* [Brief]
Return the following from the records below: each line, word for word, starting with the line that contains "Following A54V +" and going on through the line that contains "The predicted pose", with nothing outside that range.

* [Information given]

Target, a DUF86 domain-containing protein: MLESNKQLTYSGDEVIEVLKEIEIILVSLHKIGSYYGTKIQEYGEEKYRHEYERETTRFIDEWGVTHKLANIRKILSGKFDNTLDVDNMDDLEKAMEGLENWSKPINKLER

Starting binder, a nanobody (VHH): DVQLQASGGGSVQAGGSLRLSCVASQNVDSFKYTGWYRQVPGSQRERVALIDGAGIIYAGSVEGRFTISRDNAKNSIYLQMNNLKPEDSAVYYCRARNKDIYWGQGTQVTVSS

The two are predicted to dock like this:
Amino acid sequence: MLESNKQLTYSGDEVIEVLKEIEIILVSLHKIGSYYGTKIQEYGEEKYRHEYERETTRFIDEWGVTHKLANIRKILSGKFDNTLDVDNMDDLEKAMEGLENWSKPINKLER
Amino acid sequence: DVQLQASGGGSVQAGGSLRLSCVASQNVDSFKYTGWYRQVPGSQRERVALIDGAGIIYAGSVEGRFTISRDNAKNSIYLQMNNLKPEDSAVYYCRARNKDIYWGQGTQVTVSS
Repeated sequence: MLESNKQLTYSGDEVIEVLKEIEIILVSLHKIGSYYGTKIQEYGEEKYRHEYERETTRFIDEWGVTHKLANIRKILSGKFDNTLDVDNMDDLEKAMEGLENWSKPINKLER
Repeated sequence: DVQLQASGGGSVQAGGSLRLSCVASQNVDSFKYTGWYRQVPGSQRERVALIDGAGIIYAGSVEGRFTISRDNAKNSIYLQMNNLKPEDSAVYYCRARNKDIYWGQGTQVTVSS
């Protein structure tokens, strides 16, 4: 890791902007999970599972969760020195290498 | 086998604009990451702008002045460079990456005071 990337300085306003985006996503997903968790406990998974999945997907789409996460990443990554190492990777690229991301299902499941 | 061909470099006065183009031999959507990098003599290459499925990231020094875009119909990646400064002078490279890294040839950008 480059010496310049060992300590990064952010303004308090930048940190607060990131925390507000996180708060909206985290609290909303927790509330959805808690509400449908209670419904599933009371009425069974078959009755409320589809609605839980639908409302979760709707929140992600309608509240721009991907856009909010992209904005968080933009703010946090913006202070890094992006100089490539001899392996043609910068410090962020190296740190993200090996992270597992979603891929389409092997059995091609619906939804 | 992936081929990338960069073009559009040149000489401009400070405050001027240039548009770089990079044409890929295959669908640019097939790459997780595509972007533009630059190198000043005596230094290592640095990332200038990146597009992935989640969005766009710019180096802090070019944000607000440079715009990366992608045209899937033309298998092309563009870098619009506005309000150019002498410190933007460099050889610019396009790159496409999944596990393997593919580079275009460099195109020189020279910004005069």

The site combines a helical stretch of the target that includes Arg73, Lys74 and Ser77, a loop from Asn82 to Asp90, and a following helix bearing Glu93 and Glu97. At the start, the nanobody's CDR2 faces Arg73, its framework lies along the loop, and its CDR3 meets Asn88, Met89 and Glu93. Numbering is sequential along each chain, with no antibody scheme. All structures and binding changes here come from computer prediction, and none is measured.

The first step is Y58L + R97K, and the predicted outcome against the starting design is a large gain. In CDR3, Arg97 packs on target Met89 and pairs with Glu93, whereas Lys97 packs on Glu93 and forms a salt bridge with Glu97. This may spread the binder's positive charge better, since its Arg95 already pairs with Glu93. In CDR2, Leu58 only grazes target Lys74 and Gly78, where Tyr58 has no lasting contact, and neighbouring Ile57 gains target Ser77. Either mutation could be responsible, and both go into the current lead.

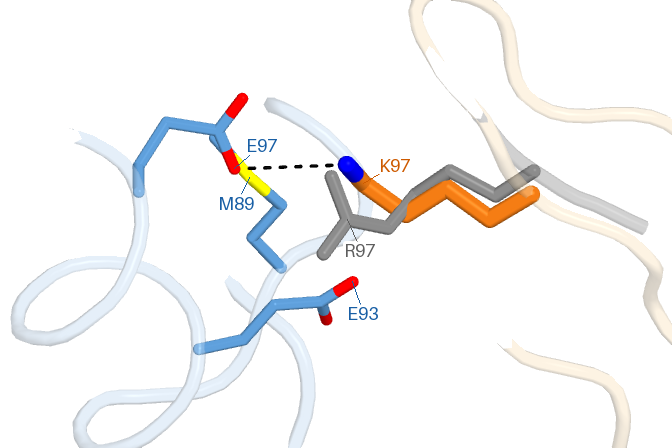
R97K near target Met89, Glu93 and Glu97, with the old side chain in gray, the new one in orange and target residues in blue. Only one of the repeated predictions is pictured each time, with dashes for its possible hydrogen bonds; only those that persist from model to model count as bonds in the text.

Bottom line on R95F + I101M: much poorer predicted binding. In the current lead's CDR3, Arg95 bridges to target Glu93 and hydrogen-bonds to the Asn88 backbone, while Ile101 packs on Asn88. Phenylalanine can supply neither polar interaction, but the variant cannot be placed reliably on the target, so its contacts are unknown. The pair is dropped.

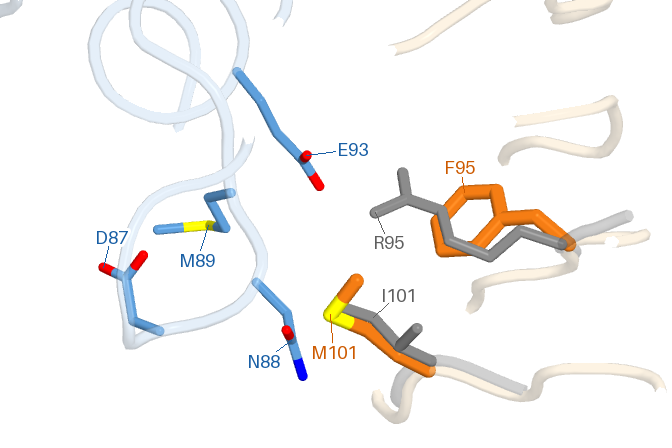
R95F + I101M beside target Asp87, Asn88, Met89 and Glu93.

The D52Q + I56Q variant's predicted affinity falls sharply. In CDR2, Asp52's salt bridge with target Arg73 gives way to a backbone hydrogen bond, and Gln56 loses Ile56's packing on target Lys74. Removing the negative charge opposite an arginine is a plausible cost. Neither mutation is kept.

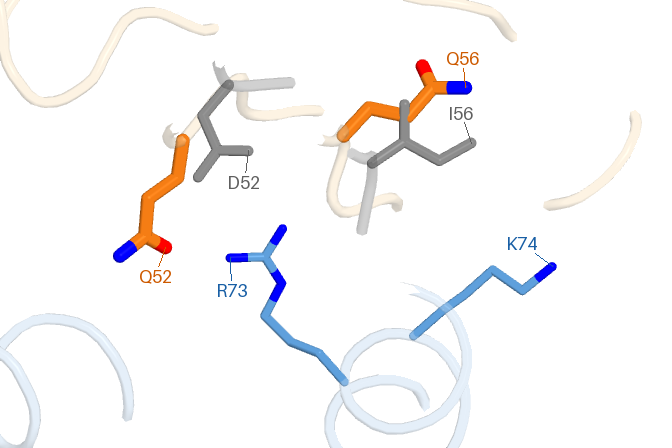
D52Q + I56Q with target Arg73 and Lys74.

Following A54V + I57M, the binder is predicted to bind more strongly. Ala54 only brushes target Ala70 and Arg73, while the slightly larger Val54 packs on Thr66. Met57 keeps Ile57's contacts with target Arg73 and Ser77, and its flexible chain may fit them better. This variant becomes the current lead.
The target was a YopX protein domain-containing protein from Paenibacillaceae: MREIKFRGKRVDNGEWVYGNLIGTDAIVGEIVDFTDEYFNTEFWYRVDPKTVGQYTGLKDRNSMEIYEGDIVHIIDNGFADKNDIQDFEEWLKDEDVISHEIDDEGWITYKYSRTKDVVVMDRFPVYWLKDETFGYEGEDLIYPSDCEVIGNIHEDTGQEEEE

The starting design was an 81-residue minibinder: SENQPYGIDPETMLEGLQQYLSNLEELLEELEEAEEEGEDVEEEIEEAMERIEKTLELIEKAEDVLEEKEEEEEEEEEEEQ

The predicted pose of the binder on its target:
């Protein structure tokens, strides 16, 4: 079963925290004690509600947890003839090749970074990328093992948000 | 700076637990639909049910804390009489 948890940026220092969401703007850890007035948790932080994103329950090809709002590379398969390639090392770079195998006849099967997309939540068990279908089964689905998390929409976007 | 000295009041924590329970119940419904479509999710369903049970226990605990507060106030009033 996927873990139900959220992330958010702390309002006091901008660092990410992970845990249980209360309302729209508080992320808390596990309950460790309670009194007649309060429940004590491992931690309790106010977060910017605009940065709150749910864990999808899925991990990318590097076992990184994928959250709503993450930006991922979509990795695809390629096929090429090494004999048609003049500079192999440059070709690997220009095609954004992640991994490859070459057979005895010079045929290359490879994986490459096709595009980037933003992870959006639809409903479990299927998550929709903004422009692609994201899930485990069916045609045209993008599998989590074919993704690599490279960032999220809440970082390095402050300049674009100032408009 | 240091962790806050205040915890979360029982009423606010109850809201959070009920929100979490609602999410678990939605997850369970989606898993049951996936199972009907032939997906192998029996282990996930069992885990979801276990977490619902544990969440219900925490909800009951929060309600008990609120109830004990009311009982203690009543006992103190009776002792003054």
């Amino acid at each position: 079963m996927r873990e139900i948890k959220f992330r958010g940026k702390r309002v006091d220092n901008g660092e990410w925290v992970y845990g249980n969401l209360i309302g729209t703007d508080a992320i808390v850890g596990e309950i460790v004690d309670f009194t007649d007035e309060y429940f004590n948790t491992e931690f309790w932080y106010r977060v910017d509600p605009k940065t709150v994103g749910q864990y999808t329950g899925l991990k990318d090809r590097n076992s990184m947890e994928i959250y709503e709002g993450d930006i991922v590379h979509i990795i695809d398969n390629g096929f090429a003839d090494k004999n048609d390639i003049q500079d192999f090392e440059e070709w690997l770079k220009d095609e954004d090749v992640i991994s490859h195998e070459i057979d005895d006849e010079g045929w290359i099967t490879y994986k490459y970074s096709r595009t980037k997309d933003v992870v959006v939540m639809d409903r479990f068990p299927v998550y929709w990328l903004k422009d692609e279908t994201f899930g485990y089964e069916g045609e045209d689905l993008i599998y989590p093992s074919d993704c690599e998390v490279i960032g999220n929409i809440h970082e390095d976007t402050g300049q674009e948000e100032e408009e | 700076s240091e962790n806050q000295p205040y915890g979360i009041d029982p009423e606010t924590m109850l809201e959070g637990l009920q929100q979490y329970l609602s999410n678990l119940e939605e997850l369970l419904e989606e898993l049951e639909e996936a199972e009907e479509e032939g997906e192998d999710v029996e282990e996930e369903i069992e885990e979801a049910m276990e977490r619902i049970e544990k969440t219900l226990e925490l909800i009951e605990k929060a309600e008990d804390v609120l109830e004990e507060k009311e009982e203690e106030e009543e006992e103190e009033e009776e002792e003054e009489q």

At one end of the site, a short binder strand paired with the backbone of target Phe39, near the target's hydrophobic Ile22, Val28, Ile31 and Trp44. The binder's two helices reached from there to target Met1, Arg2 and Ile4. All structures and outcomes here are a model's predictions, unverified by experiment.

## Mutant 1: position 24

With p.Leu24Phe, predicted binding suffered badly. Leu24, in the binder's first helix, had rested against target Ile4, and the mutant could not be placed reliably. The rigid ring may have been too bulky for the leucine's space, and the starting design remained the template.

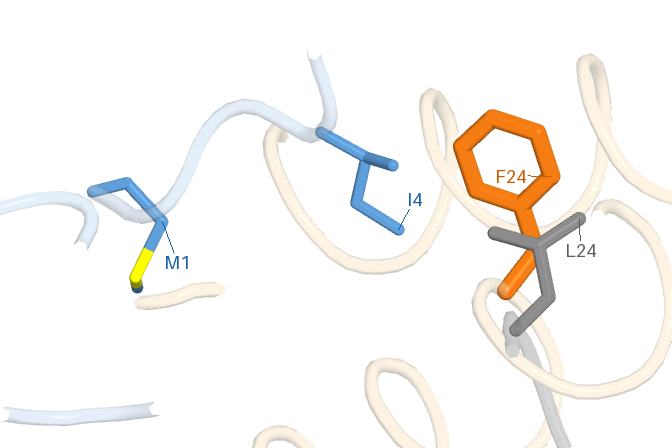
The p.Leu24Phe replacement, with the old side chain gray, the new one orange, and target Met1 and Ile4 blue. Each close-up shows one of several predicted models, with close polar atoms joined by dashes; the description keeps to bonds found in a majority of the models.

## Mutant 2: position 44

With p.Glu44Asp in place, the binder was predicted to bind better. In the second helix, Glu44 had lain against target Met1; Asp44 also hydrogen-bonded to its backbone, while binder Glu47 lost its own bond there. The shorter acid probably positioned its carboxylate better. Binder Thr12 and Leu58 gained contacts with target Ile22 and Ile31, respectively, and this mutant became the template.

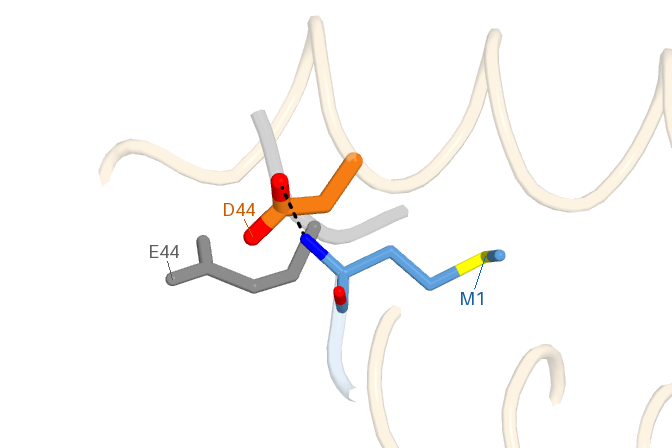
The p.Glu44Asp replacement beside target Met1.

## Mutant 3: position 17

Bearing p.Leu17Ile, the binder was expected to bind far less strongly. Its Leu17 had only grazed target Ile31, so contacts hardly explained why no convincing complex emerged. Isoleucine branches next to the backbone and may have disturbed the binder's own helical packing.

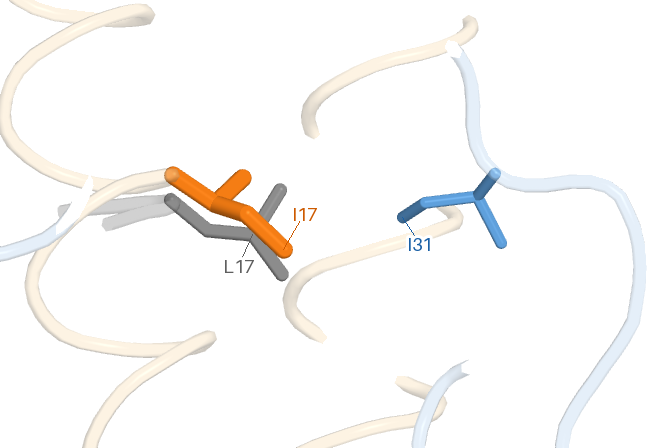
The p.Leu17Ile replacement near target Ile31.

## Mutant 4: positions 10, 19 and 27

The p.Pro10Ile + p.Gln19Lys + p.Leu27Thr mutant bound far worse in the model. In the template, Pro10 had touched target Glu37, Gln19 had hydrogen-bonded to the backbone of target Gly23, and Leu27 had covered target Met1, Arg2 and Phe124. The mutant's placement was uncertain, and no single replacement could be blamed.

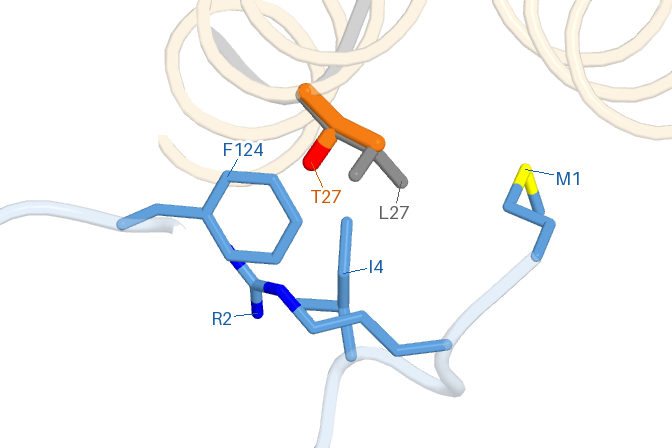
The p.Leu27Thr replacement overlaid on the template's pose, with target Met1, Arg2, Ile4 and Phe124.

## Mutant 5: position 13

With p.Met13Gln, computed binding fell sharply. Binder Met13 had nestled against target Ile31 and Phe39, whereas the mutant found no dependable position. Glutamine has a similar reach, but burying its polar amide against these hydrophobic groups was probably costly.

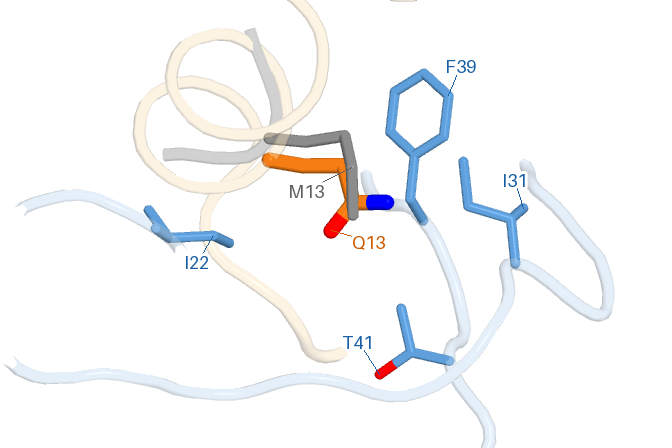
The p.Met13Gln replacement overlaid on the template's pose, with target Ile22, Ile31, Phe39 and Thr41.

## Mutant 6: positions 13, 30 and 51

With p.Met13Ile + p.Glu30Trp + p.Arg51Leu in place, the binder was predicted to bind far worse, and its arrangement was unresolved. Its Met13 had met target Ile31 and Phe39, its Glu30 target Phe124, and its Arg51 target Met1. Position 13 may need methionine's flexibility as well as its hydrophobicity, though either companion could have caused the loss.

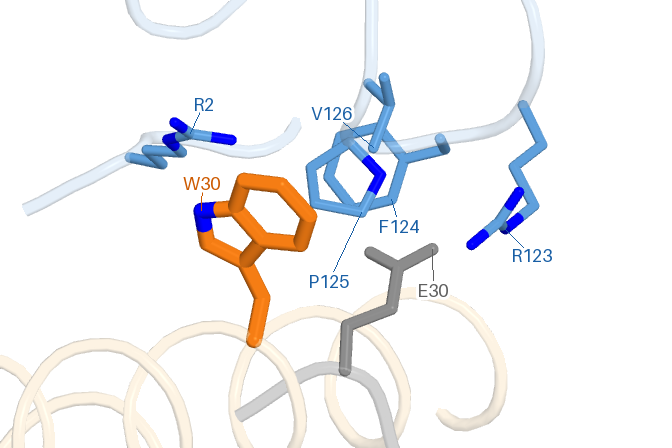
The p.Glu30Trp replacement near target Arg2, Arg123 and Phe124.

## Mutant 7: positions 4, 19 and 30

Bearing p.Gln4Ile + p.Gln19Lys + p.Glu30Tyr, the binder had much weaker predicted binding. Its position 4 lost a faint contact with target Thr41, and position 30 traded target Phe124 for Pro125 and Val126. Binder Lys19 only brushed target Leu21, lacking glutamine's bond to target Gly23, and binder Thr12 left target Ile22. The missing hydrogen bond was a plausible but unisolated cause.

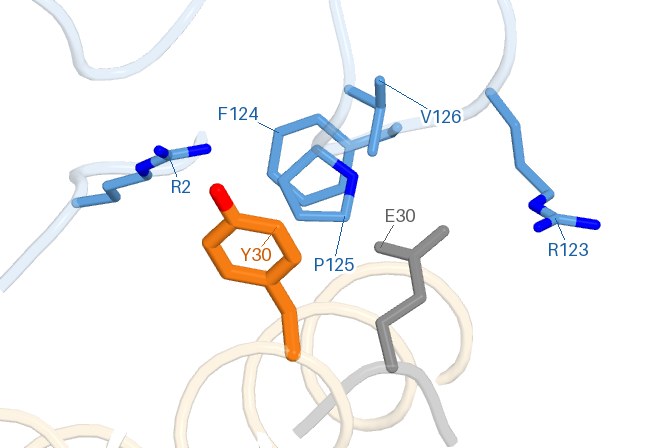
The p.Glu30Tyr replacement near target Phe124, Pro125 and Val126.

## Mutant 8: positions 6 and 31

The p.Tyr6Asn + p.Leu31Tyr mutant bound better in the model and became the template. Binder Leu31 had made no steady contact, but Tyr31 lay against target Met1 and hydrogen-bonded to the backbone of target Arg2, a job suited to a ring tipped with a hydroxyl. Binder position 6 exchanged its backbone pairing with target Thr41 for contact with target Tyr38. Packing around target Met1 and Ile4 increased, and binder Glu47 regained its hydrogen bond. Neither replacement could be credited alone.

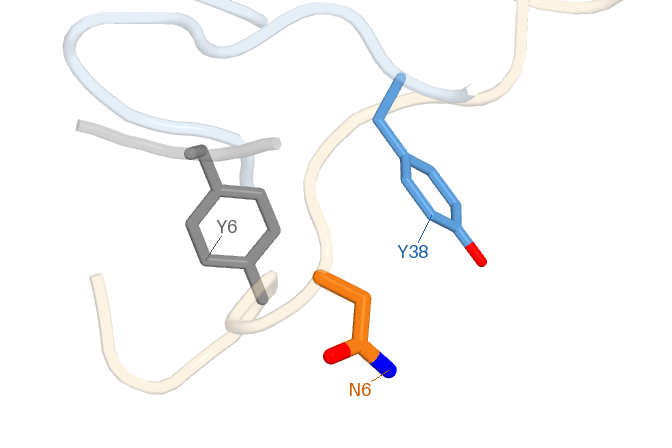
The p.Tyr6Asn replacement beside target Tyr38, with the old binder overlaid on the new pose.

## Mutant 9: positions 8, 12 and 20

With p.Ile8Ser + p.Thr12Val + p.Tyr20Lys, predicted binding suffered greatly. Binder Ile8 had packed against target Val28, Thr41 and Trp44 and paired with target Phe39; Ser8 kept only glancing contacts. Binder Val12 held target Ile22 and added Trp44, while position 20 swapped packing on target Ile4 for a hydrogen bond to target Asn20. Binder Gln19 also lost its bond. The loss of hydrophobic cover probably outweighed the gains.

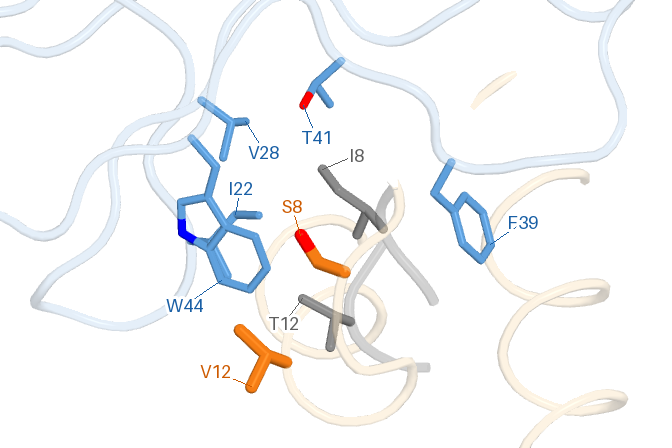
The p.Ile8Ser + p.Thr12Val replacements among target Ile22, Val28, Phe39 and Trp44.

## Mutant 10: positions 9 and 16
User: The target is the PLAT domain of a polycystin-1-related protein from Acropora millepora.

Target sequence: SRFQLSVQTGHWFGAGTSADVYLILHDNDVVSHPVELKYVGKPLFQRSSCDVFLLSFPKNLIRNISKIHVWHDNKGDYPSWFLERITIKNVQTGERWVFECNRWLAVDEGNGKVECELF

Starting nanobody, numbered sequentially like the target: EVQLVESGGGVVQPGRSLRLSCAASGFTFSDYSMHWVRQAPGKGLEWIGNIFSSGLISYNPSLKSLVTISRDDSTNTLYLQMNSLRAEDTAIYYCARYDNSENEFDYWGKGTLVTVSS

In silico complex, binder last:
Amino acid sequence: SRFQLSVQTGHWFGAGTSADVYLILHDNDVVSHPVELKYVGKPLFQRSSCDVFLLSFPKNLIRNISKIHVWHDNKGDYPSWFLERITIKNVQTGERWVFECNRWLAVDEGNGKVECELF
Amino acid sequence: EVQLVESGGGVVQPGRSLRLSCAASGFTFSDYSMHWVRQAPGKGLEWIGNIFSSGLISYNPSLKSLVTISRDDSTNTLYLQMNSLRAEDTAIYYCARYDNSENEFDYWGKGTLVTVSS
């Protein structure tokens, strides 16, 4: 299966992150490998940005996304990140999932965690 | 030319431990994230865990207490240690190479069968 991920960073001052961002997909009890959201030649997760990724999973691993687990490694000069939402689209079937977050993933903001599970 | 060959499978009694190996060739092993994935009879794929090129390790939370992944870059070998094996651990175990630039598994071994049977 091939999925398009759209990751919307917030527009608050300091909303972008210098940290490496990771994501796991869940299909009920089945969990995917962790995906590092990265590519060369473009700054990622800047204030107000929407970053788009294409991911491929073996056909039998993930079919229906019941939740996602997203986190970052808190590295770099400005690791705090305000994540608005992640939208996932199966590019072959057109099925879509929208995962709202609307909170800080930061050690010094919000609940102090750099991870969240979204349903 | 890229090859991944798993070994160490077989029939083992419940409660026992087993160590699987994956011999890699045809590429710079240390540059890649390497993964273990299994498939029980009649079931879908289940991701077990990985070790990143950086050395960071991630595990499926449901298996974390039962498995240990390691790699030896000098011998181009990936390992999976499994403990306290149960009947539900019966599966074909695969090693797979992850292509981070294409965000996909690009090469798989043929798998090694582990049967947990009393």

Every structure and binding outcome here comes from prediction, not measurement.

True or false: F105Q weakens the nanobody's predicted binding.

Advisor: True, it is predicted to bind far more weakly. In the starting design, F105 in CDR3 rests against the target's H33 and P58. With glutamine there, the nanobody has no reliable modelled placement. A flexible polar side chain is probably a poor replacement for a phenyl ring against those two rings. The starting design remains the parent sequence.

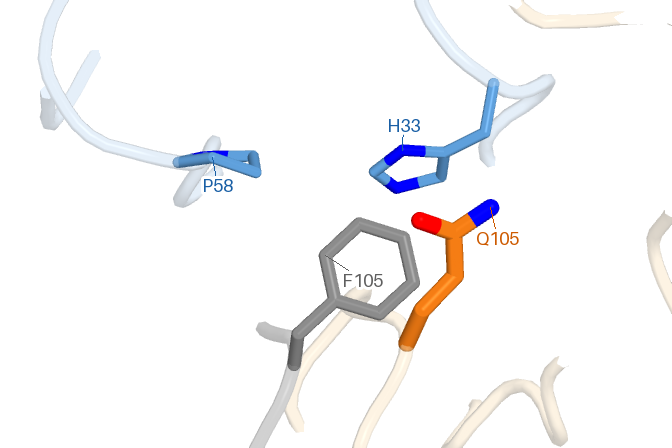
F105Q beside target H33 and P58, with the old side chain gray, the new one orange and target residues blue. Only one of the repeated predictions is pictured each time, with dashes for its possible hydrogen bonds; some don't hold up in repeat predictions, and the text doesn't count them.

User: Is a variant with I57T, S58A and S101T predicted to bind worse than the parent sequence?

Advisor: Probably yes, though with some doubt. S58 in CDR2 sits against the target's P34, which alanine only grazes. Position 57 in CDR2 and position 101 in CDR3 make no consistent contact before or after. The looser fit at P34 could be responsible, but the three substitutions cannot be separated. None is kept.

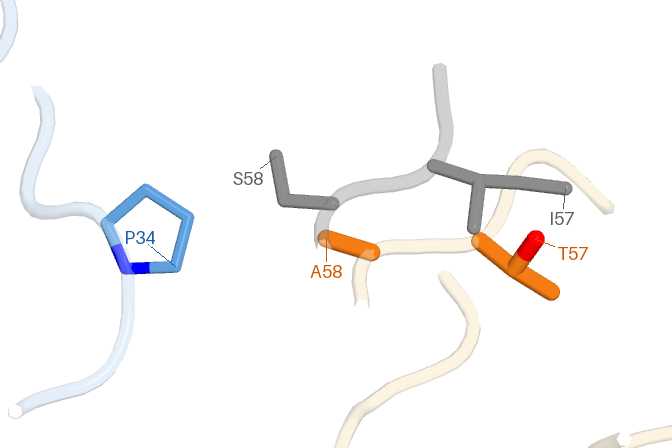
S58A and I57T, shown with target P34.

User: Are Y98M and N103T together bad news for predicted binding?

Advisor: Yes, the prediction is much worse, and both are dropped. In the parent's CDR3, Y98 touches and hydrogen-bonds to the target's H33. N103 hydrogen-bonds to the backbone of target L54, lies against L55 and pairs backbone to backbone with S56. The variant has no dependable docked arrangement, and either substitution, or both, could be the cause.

* [Output of the exercise]
Following A54V + I57M, the binder is predicted to bind more strongly. Ala54 only brushes target Ala70 and Arg73, while the slightly larger Val54 packs on Thr66. Met57 keeps Ile57's contacts with target Arg73 and Ser77, and its flexible chain may fit them better. This variant becomes the current lead.
The target was a YopX protein domain-containing protein from Paenibacillaceae: MREIKFRGKRVDNGEWVYGNLIGTDAIVGEIVDFTDEYFNTEFWYRVDPKTVGQYTGLKDRNSMEIYEGDIVHIIDNGFADKNDIQDFEEWLKDEDVISHEIDDEGWITYKYSRTKDVVVMDRFPVYWLKDETFGYEGEDLIYPSDCEVIGNIHEDTGQEEEE

The starting design was an 81-residue minibinder: SENQPYGIDPETMLEGLQQYLSNLEELLEELEEAEEEGEDVEEEIEEAMERIEKTLELIEKAEDVLEEKEEEEEEEEEEEQ

The predicted pose of the binder on its target:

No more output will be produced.